▶ [Task to complete]: Copy nothing but the lines below running from the line containing "R79H is shown" through the line containing "Engineer: Is R79L", both end lines included.

▶ [Records drawn from a dataset]:
╔══
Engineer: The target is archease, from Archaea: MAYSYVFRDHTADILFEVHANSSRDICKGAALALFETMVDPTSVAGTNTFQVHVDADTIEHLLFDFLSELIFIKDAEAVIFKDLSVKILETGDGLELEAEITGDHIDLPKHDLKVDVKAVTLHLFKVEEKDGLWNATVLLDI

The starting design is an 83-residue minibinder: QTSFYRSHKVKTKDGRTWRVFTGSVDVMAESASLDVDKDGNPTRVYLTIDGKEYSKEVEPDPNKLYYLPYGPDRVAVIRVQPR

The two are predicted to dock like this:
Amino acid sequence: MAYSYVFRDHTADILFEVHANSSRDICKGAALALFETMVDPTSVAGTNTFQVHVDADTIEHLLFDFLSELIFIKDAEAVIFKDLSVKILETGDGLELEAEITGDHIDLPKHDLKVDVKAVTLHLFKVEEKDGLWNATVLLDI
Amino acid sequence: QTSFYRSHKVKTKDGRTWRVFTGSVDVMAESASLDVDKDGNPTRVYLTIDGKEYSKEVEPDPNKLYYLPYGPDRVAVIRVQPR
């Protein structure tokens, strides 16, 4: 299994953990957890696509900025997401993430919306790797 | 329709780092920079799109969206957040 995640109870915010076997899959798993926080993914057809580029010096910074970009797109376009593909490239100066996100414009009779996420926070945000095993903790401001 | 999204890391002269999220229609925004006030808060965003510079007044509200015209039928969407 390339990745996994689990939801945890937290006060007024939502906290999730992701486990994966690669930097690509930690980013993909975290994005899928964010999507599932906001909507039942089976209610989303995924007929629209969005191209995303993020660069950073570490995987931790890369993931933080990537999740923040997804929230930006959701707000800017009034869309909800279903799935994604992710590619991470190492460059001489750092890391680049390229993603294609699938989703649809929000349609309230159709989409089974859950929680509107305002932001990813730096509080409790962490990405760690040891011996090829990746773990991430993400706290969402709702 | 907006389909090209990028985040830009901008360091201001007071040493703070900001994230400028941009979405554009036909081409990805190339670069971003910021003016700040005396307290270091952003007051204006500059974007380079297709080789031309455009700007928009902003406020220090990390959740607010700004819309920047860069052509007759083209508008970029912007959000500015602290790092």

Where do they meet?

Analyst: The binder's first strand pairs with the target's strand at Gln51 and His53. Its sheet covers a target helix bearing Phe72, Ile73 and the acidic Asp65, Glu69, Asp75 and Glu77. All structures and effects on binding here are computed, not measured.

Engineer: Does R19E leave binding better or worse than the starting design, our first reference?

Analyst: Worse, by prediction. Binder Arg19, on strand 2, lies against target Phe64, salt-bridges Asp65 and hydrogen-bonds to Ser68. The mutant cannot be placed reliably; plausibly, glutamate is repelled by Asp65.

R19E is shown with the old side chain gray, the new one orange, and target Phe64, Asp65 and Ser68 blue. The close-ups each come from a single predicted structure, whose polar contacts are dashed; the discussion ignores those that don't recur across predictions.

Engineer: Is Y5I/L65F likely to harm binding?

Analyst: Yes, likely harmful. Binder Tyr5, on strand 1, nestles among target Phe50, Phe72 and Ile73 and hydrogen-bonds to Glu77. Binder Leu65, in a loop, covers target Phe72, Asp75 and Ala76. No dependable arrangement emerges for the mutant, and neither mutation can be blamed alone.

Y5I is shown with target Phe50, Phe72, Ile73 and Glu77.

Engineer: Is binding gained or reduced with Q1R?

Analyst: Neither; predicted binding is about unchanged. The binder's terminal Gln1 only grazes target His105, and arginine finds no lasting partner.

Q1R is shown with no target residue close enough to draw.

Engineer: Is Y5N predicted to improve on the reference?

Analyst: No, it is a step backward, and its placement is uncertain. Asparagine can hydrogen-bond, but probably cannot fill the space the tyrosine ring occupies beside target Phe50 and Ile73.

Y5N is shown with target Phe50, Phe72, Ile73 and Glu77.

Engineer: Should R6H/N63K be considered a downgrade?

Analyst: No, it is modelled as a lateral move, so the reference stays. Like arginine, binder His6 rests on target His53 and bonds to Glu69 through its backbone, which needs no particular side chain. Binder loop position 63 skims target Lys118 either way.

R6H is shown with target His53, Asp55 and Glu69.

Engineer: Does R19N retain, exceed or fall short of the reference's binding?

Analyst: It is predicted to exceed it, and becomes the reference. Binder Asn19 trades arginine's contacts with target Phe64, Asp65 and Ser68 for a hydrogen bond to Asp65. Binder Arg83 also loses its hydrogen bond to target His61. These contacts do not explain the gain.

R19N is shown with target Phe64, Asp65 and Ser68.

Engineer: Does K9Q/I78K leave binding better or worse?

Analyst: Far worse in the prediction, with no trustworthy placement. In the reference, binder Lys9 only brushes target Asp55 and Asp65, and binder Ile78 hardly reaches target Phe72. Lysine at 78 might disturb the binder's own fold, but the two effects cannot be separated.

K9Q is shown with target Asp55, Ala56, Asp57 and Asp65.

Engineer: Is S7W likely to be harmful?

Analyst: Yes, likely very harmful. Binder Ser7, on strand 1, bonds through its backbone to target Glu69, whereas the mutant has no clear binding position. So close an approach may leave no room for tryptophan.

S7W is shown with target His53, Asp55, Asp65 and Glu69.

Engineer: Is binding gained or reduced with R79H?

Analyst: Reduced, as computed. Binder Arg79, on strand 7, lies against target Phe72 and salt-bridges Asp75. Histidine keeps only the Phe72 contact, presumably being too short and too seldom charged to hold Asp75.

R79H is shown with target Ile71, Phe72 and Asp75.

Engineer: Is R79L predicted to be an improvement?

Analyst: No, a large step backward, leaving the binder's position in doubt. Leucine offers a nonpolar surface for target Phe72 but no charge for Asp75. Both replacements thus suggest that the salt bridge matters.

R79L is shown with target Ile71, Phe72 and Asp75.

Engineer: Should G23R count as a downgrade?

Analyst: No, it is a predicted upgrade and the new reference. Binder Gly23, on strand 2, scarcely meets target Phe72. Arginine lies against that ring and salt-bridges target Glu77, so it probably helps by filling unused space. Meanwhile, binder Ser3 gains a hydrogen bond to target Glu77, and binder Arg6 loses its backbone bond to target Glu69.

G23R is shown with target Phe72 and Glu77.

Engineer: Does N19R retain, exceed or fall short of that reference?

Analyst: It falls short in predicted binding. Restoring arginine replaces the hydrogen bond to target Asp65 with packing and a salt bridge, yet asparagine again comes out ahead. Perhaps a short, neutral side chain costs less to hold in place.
╚══
▶ [Written response]:
R79H is shown with target Ile71, Phe72 and Asp75.

Engineer: Is R79L predicted to be an improvement?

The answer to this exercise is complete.